Let $\Omega\subseteq\mathbb{R}^n$ open, $f\in L^1_{loc}(\Omega)$, $\eta_\epsilon(x) = \dfrac{1}{\epsilon^n}\eta(\dfrac{x}{\epsilon})$ the usual scaled mollifier, i.e. $supp (\eta_\epsilon) \subseteq B_\epsilon(0), \int_{\mathbb{R}^n} \eta_\epsilon = 1, \eta_\epsilon \ge 0$.
Then $f*\eta_\epsilon\to f$ almost everywhere as $\epsilon\to 0$.
So, starting out I noticed that by definition $|f*\eta_\epsilon(x)-f(x)|\le \int_{B_\epsilon(x)}\eta_\epsilon(x-y)|f(y)-f(x)| dy \le C\int_{B_\epsilon(x)}|f(y)-f(x)|$ where $C=\sup\eta_\epsilon$ and I assume that $\epsilon$ is small enough that $f$ does not cause any problems, that is that the integral is well defined. Now intuitively it makes sense, that the "average difference" over a ball should go to 0 if the radius goes to 0, but I need help to formally justify this.

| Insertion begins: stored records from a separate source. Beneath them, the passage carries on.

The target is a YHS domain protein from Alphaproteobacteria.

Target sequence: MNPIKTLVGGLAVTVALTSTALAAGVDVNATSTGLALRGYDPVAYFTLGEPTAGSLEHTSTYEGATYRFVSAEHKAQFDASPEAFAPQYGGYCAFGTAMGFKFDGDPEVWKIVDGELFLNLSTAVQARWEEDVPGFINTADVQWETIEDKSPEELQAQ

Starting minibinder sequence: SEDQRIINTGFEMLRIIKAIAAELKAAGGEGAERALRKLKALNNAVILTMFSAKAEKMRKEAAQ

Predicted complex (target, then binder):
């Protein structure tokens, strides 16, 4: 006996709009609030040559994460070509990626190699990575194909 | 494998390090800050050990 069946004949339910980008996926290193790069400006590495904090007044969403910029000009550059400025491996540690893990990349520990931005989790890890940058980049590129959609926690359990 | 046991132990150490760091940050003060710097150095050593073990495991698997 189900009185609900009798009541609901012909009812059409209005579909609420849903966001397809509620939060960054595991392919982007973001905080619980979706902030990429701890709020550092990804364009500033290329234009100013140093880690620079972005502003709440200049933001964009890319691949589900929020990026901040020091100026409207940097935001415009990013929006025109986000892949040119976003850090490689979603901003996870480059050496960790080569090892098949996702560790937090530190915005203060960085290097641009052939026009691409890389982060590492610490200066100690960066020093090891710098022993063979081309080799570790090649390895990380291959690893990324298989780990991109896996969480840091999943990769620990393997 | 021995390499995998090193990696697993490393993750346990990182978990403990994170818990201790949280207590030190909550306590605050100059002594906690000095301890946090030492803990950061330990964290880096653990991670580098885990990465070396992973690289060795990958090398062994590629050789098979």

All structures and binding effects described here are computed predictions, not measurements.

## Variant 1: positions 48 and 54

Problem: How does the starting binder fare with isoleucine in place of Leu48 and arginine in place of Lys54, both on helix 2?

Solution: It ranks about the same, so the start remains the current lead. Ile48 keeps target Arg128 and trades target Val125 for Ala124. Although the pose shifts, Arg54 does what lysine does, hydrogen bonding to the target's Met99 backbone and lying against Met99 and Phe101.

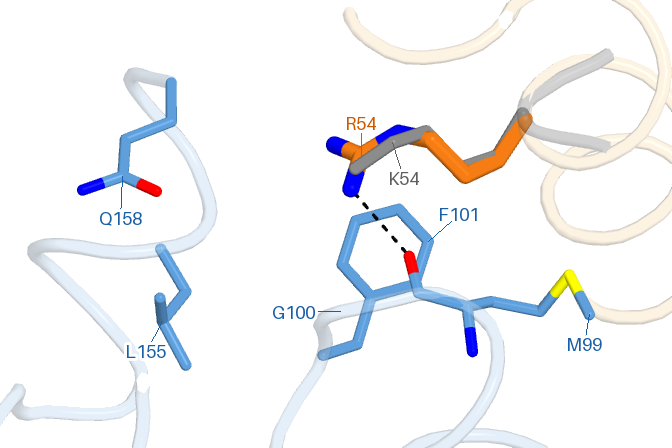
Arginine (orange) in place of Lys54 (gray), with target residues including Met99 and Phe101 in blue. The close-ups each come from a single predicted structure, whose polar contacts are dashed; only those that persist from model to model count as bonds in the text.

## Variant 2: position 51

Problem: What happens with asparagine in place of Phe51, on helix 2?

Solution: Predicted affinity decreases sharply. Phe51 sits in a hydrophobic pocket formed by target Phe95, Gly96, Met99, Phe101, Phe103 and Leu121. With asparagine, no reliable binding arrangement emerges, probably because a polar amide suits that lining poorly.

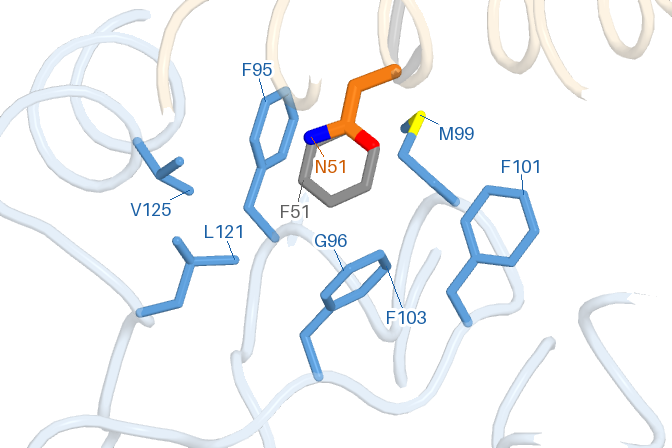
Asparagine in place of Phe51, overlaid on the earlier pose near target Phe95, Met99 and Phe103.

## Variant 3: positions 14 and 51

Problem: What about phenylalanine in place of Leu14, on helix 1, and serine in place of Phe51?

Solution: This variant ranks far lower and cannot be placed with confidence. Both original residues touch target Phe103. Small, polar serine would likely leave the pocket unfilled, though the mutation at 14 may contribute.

Your term $C$ is dependent on $n$. It depends on the choice of mollifier but usually it has the form $C_n \epsilon^{-n}$. This gives you $$|f \ast \eta_\epsilon(x) - f(x)| \le C \epsilon^{-n} \int_{B_\epsilon(x)} |f(y) - f(x)| \, dy.$$
Now apply the Lebesgue Differentiation Theorem: if $f \in L^1_{\rm loc}(\mathbb R^n)$, then $$\lim_{\epsilon \to 0^+} \epsilon^{-n} \int_{B_\epsilon(x)} |f(y) - f(x)| \, dy \to 0$$ for almost all $x$.